**TASK GOAL**
Between the line containing "Thr55 near target" and the line containing "Q: Are glutamate" lies a run of lines; give that run again exactly, with both of those lines, and nothing else from the entries below.

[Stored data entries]
■ ■ ■

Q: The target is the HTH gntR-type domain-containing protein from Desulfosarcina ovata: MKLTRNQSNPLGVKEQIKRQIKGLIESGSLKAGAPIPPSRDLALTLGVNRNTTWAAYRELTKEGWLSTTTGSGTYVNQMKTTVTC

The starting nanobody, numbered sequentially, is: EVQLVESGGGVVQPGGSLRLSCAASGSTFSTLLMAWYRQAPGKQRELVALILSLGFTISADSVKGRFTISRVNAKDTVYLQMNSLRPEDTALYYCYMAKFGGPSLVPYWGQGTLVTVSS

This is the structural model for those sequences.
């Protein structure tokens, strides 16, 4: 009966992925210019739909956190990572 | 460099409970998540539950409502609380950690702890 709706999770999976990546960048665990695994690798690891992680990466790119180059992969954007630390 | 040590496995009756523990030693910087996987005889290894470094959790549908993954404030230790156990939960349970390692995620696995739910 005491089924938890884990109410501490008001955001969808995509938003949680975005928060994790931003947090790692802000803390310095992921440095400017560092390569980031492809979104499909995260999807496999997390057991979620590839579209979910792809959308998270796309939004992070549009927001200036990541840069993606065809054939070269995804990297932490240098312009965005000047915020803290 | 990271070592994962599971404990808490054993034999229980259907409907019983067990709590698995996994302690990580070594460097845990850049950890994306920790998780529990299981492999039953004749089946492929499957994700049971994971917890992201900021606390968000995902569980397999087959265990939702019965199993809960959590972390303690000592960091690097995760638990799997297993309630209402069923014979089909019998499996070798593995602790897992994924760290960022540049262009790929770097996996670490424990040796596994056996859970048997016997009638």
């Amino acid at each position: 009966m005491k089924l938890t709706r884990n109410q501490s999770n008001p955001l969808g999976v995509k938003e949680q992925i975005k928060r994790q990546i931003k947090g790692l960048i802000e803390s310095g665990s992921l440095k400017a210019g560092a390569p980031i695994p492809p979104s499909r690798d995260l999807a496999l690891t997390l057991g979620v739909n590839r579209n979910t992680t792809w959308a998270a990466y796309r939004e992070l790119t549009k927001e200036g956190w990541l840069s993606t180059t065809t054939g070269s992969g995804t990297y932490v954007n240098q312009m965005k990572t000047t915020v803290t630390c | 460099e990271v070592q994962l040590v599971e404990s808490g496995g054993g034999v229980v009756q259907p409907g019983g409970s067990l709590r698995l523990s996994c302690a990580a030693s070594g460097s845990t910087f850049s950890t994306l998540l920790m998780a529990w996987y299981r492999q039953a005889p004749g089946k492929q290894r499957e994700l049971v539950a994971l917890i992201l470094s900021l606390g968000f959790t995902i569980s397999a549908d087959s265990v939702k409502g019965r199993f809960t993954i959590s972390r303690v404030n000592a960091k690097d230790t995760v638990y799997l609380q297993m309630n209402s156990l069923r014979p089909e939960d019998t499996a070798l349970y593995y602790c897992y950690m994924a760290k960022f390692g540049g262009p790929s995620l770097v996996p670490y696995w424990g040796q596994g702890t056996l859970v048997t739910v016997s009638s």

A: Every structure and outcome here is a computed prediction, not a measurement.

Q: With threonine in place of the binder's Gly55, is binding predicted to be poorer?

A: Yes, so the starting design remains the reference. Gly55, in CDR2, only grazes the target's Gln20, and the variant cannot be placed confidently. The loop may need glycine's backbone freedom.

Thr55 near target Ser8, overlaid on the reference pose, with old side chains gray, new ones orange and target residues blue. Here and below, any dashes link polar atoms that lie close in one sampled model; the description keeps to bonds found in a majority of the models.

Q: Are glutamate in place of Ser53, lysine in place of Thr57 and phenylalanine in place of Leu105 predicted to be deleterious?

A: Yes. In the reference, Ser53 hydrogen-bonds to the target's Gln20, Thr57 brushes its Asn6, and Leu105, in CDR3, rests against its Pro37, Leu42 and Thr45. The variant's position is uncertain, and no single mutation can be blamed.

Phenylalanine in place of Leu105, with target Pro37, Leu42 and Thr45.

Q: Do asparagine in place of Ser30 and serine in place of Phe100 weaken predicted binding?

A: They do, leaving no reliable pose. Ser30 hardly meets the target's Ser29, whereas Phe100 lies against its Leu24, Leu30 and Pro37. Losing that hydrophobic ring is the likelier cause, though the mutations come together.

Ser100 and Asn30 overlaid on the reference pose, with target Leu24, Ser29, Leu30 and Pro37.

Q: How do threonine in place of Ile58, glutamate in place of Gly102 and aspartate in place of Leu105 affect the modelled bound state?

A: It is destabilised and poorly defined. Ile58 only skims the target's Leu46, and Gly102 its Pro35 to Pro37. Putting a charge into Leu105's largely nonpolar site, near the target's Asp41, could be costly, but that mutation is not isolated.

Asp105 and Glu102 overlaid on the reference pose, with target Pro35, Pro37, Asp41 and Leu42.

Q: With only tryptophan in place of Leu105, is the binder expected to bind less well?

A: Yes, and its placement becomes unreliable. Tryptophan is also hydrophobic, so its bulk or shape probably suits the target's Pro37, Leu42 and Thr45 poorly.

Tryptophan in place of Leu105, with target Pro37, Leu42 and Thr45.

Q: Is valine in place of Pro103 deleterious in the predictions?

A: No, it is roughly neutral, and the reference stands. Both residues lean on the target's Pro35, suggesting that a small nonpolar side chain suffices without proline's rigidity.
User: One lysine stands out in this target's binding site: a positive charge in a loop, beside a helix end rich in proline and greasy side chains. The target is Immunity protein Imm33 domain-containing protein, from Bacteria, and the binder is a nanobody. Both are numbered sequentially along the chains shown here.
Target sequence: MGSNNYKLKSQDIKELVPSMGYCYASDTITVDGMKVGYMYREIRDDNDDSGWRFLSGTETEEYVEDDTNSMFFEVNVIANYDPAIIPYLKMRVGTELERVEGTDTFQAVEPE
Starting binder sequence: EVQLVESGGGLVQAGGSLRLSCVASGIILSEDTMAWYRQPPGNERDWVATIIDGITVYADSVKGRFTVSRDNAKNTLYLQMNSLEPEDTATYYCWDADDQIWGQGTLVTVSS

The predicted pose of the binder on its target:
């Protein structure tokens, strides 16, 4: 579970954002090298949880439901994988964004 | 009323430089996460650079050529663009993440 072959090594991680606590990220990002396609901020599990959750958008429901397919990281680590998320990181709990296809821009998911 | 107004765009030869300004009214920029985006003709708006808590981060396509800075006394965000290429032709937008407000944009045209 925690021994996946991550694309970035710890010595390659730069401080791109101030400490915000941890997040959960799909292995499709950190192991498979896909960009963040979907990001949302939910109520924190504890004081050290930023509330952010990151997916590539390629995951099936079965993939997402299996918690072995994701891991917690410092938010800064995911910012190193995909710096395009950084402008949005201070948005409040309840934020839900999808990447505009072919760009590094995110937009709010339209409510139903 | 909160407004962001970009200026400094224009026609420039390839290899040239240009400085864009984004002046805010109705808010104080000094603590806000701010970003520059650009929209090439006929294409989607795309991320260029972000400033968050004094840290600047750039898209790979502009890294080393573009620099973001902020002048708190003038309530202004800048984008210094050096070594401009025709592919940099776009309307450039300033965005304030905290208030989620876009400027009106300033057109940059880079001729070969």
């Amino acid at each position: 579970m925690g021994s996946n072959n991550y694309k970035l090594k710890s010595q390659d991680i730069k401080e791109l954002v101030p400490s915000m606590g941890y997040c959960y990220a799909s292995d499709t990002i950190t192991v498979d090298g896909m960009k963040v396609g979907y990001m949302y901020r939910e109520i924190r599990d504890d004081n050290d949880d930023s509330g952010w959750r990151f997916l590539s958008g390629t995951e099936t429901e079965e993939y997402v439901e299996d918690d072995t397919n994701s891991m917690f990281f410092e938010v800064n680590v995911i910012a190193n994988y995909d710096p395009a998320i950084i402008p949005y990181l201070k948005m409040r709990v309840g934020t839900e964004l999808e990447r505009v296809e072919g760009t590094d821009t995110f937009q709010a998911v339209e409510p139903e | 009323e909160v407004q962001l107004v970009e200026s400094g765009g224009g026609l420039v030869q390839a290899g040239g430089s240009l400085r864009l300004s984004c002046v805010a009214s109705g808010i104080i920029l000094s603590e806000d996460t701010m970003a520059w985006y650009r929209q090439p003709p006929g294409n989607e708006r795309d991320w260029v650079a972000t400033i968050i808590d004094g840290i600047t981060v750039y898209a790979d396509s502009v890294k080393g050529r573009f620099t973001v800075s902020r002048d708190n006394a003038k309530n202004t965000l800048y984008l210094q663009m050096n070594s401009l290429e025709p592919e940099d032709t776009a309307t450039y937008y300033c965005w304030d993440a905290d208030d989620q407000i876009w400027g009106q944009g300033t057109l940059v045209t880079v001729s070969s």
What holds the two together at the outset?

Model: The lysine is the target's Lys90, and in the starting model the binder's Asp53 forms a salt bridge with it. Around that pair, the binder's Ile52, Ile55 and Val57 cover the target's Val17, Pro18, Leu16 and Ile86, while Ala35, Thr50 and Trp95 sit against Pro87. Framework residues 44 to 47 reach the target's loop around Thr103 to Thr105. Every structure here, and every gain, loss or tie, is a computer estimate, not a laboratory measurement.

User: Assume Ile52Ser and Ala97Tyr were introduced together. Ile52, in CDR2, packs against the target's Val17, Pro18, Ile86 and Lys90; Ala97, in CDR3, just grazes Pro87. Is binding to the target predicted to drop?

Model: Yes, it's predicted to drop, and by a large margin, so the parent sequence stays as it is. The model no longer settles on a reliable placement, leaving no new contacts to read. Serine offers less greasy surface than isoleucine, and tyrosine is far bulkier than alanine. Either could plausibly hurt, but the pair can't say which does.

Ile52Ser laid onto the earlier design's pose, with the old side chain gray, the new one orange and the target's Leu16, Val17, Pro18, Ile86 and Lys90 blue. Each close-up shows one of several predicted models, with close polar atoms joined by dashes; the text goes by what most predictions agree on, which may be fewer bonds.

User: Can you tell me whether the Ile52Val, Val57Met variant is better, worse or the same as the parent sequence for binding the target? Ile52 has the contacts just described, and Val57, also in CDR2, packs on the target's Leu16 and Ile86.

■ ■ ■

**SOLUTION**
Thr55 near target Ser8, overlaid on the reference pose, with old side chains gray, new ones orange and target residues blue. Here and below, any dashes link polar atoms that lie close in one sampled model; the description keeps to bonds found in a majority of the models.

Q: Are glutamate in place of Ser53, lysine in place of Thr57 and phenylalanine in place of Leu105 predicted to be deleterious?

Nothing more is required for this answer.